The issues discussed above are only the tip of the iceberg and we have just merely scratched the surface of the bigger problem we are faced with globally. So how can you as an individual help yourself and others? Here are some tips :
1. Do not suffer in silence
If you are feeling low or anxious or just not right, seek medical attention from your general practitioner. Several people have been caught in the assumption that they are bothering their doctors or GP’s are not open to deal with these concerns. Wrong! GP’s were made for this.
2. Prioritise your worries
It has been wisely stated that worrying will not solve your problem. What you can do is list out your worries and label those that are under your control and those that are not within your control. The process of doing this can be quite therapeutic as you put things in perspective. To conclude this exercise you may list out action points or solutions for the worries you have listed to be in your control.
3. Censor what you watch and listen to
It is important to keep yourself updated with the guidelines, rules and what Is going in globally; however let’s face it, news can be quite negative. Now listening to repeated negative news again and again will logically have adverse effect on your mental health. There are several studies that backs up this point. The key thing is to get a balance – watch or read what you need to get informed and then switch to something more positive.
4. Keep connected
Social distancing or shielding does not prevent one from interacting with another. Take advantage of technology if you are shielding and be intentional about keeping in contact with family and friends. Check on them, you just never know what they are going through.
5. Have honest conversations with your young adults and children
They can bottle things a lot and sometimes may find it hard to express how they are feeling. Generalising possible feelings of depression and anxiety and also providing them with a supportive environment may be what they need to open up.

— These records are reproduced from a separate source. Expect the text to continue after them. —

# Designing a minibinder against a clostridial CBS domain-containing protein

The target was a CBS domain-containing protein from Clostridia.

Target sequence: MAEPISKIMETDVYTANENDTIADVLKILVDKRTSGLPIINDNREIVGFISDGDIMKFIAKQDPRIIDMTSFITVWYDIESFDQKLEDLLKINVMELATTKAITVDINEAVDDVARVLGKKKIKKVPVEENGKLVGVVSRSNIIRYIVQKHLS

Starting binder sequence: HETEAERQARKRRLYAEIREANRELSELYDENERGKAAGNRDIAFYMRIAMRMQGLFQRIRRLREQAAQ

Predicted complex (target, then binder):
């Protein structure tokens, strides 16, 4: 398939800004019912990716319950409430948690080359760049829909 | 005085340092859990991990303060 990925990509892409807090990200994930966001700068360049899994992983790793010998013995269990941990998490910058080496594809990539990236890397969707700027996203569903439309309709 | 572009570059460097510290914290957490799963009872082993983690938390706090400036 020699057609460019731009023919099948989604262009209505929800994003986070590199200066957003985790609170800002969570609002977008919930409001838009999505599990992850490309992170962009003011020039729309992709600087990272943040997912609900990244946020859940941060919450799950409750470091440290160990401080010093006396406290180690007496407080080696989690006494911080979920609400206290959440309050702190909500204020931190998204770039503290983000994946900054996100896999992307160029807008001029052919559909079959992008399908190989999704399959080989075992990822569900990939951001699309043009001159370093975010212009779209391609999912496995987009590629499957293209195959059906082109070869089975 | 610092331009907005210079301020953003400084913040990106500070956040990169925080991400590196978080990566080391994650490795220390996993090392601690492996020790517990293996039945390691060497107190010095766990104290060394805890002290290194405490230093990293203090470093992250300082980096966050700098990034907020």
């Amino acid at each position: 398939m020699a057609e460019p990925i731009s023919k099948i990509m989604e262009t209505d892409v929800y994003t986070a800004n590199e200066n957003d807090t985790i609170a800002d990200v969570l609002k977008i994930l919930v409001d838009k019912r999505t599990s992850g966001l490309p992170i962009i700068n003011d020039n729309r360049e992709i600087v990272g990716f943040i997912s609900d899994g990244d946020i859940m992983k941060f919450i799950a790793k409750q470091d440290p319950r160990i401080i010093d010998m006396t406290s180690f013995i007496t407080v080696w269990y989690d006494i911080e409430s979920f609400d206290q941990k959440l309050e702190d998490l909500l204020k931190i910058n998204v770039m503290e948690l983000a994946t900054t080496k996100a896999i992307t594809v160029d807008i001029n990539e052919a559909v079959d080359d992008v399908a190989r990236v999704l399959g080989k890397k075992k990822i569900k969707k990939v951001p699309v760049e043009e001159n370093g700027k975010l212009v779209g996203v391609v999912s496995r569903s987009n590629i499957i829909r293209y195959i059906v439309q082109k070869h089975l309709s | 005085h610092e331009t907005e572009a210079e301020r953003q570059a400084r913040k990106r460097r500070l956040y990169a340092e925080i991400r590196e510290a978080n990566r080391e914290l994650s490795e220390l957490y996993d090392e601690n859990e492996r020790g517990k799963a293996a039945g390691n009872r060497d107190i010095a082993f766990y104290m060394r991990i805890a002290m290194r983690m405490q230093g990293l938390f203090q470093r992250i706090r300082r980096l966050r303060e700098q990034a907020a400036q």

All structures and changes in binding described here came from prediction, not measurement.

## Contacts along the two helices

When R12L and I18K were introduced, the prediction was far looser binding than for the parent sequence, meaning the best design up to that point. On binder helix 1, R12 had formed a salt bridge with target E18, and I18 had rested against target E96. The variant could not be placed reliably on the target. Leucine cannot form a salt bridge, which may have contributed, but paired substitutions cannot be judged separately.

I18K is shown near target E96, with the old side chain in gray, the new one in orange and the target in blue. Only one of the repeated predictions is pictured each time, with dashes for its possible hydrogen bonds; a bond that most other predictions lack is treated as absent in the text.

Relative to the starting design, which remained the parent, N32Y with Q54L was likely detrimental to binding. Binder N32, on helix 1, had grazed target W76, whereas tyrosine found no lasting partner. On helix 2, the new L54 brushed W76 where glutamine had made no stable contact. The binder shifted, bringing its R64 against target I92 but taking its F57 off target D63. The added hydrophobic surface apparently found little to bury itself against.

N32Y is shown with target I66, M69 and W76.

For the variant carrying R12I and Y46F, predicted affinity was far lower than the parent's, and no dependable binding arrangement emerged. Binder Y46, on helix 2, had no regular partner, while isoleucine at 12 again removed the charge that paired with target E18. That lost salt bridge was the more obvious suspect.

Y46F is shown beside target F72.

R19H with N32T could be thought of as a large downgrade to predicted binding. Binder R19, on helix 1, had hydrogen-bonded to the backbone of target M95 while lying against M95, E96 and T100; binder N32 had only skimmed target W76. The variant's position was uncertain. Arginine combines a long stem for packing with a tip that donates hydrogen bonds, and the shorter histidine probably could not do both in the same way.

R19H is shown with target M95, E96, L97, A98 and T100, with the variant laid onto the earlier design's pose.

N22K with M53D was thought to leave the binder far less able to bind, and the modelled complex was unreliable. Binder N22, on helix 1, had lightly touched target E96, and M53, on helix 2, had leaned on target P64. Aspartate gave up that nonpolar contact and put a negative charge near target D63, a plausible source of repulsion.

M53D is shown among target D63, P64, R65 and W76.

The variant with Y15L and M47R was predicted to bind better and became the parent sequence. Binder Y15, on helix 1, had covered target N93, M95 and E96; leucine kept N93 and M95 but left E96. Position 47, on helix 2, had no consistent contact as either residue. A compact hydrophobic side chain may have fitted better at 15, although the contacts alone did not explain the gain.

6. Remain positive and hopeful
Easier said than done when face with the current climate. Evidence tells us that being optimistic helps mental wellbeing. Coupled with taking action such as looking for new opportunities and looking into what benefits you are eligible for can also help.
7. Get therapy
Regardless of which ever situation you find yourself, therapy may just help you find better ways to deal with things. You can get this free via your GP or privately.